Spatial filtering and template matching-based steady-state visually evoked potentials (SSVEP) identification methods usually underperform in SSVEP identification with small-sample-size calibration data, especially when a single trial of data is available for each stimulation frequency.
In contrast to the state-of-the-art task-related component analysis (TRCA)-based methods, which construct spatial filters and SSVEP templates based on the inter-trial task-related components in SSVEP, this study proposes a method called periodically repeated component analysis (PRCA), which constructs spatial filters to maximize the reproducibility across periods and constructs synthetic SSVEP templates by replicating the periodically repeated components (PRCs). We also introduced PRCs into two improved variants of TRCA. Performance evaluation was conducted in a self-collected 16-target dataset, a public 40-target dataset, and an online experiment.

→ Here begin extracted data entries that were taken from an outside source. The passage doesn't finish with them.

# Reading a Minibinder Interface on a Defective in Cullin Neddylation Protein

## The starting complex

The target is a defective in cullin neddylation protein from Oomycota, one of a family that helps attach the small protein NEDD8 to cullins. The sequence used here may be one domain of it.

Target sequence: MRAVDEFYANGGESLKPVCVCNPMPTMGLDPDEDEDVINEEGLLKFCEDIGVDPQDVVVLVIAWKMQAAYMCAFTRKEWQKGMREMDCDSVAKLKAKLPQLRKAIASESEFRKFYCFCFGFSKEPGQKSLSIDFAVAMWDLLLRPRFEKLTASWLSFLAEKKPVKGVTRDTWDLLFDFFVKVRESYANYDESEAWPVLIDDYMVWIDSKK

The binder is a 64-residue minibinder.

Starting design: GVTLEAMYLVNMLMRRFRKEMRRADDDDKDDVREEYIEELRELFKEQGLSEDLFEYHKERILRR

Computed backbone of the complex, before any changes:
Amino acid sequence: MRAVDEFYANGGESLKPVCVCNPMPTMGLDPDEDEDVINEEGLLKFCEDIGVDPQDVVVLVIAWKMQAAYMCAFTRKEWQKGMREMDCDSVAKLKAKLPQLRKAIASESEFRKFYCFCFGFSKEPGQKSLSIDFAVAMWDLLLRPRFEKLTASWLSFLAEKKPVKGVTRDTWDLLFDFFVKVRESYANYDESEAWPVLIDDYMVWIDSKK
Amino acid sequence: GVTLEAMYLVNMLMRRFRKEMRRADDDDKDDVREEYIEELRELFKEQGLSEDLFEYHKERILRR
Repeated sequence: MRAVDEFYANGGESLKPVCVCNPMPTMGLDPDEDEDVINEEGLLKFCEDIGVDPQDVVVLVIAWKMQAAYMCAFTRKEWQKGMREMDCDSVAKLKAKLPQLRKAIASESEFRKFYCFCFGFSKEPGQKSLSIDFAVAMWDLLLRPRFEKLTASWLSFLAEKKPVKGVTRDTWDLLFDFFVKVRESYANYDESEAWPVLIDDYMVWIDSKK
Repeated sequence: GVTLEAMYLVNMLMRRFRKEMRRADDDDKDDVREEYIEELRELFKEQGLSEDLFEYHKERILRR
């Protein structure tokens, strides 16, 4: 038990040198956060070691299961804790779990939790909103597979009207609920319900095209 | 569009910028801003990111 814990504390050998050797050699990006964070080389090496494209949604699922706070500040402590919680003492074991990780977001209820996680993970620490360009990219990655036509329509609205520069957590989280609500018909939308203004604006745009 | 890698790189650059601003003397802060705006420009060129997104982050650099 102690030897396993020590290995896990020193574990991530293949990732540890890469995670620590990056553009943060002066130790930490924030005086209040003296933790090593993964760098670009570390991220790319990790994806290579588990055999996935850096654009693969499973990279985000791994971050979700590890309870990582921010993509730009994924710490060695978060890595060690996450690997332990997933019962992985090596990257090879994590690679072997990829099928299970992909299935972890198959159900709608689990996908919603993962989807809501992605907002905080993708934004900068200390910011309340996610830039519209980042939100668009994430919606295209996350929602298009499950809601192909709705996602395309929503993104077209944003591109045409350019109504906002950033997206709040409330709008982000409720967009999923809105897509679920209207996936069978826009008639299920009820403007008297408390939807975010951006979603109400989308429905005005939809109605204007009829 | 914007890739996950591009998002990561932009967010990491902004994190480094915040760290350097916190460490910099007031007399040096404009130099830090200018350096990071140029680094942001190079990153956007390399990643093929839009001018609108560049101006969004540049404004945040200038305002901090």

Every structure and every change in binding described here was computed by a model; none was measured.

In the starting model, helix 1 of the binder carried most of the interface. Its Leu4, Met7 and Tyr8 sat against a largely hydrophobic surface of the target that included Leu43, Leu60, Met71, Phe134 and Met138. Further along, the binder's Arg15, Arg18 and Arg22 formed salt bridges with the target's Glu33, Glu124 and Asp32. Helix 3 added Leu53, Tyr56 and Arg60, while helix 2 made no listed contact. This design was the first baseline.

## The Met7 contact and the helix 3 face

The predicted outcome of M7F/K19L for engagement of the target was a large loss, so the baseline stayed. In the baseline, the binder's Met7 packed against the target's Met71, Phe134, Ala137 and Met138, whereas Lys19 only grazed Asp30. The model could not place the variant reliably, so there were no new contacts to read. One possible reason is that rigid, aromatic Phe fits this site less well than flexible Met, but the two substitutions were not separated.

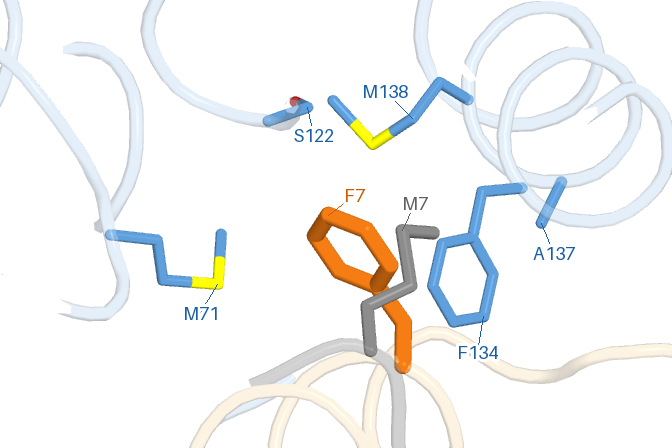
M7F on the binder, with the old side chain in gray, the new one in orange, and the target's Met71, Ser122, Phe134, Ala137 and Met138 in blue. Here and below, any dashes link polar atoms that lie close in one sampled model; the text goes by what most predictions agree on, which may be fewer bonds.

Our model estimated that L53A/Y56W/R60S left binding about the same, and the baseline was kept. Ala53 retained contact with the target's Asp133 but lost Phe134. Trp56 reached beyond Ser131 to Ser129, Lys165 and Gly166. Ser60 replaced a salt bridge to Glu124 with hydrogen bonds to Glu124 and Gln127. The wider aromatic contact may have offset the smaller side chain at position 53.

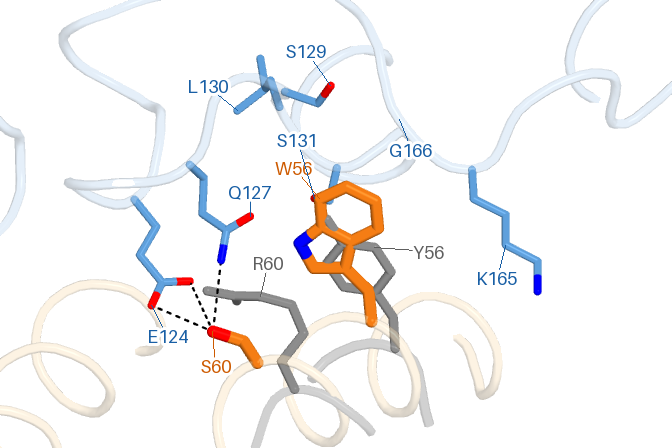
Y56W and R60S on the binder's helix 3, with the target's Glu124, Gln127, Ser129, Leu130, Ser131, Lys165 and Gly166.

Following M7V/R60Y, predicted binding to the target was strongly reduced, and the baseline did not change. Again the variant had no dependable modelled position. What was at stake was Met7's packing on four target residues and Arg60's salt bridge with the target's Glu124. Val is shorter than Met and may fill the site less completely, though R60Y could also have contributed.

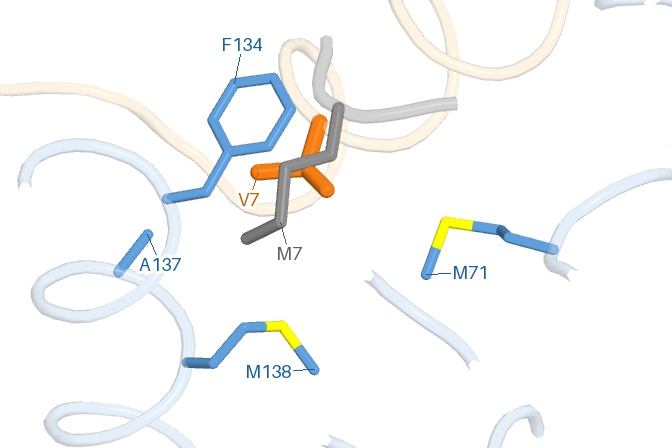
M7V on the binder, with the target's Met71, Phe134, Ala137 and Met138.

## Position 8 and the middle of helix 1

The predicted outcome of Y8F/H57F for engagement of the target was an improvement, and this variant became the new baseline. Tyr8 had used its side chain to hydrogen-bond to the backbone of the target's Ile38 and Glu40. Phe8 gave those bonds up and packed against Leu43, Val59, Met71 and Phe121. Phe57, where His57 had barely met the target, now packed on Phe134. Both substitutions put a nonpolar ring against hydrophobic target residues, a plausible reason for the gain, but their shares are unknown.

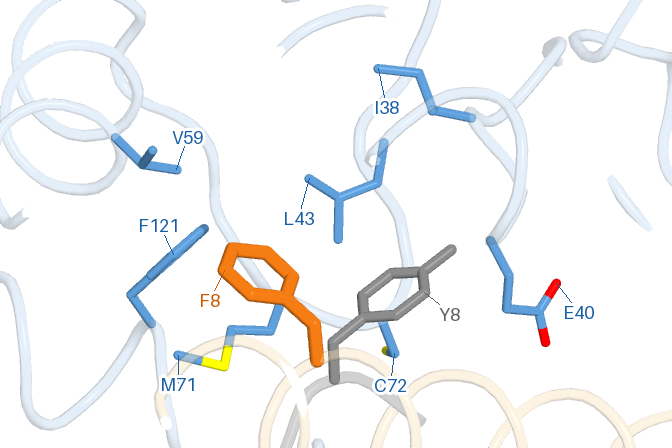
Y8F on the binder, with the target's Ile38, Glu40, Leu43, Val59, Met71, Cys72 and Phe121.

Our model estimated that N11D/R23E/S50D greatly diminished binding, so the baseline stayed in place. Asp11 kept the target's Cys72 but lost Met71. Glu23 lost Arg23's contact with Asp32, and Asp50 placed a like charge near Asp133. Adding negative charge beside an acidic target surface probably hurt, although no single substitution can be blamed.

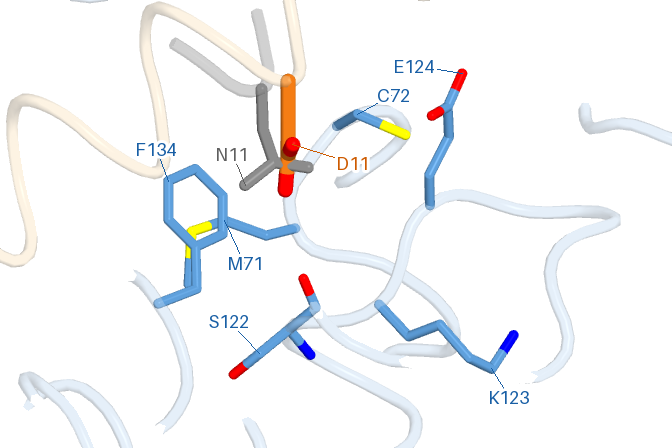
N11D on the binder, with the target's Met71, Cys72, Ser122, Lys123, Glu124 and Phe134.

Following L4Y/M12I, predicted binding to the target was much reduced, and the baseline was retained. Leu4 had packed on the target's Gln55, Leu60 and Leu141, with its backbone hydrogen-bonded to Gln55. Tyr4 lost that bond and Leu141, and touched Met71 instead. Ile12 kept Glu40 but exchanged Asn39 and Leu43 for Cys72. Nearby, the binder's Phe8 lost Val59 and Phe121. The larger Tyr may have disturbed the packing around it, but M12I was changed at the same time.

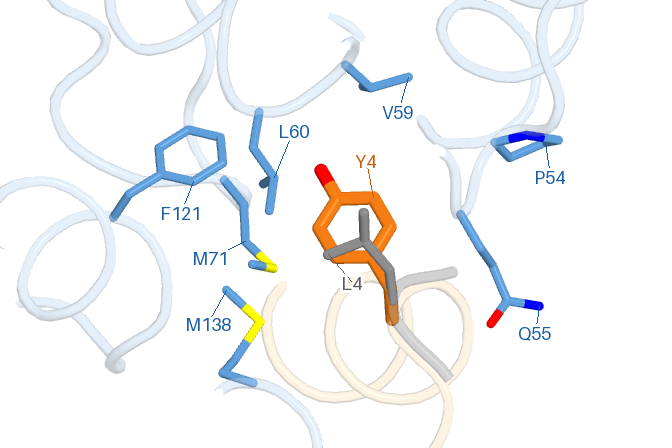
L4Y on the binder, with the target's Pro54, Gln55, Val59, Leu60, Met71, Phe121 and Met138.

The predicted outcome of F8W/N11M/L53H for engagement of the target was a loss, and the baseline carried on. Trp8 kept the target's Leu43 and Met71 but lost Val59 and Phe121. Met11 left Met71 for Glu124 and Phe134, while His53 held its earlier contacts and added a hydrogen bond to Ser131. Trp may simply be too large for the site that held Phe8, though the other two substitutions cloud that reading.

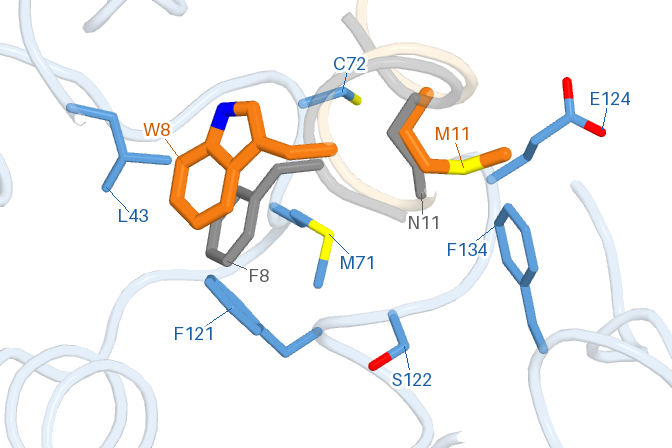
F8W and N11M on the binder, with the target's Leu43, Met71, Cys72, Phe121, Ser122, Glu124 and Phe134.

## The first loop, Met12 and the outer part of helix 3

The proposed methods show significant performance improvements with less training data and can achieve comparable performance to the baseline methods with 5 trials by using 2 or 3 training trials. Using a single trial of calibration data for each frequency, the PRCA-based methods achieved the highest average accuracies of over 95% and 90% with a data length of 1 s and maximum average information transfer rates (ITR) of 198.8±57.3 bits/min and 191.2±48.1 bits/min for the two datasets, respectively. Averaged online accuracy of 94.00 ± 7.35% and ITR of 139.73±21.04 bits/min were achieved with 0.5-s calibration data per frequency.
Our results demonstrate the effectiveness and robustness of PRCA-based methods for SSVEP identification with reduced calibration effort and suggest its potential for practical applications in SSVEP-BCIs.
基于空间滤波和模板匹配的稳态视觉诱发电位(SSVEP)识别方法在小样本量校准数据的 SSVEP 识别中表现通常不佳,尤其是在每个刺激频率仅有单个试次数据可用的情况下。
与基于任务相关成分分析(TRCA)的最新方法不同,该方法基于 SSVEP 中的跨试次任务相关成分构建空间滤波器和 SSVEP 模板,本研究提出了一种称为周期性重复成分分析(PRCA)的方法,该方法构建空间滤波器以最大限度地提高跨周期的可重复性,并通过复制周期性重复成分(PRCs)构建合成 SSVEP 模板。我们还将 PRCs 引入到 TRCA 的两个改进变体中。性能评估在我们自行收集的 16 目标数据集、公共的 40 目标数据集和在线实验中进行。
与基线方法相比,所提出的方法在使用较少的训练数据时表现出显著的性能提升,并且可以在使用 2 或 3 个训练试次的情况下,实现与使用 5 个试次的基线方法相当的性能。对于每个频率仅使用单个试次的校准数据,基于 PRCA 的方法分别在两个数据集上实现了超过 95%和 90%的平均最高精度,数据长度为 1 s 时的最大平均信息传输率(ITR)分别为 198.8±57.3 bits/min 和 191.2±48.1 bits/min。在每个频率使用 0.5 s 的校准数据时,在线平均精度为 94.00 ± 7.35%,ITR 为 139.73±21.04 bits/min。
我们的结果证明了 PRCA 方法在减少校准工作量的情况下进行 SSVEP 识别的有效性和鲁棒性,并表明其在 SSVEP-BCI 中的实际应用潜力。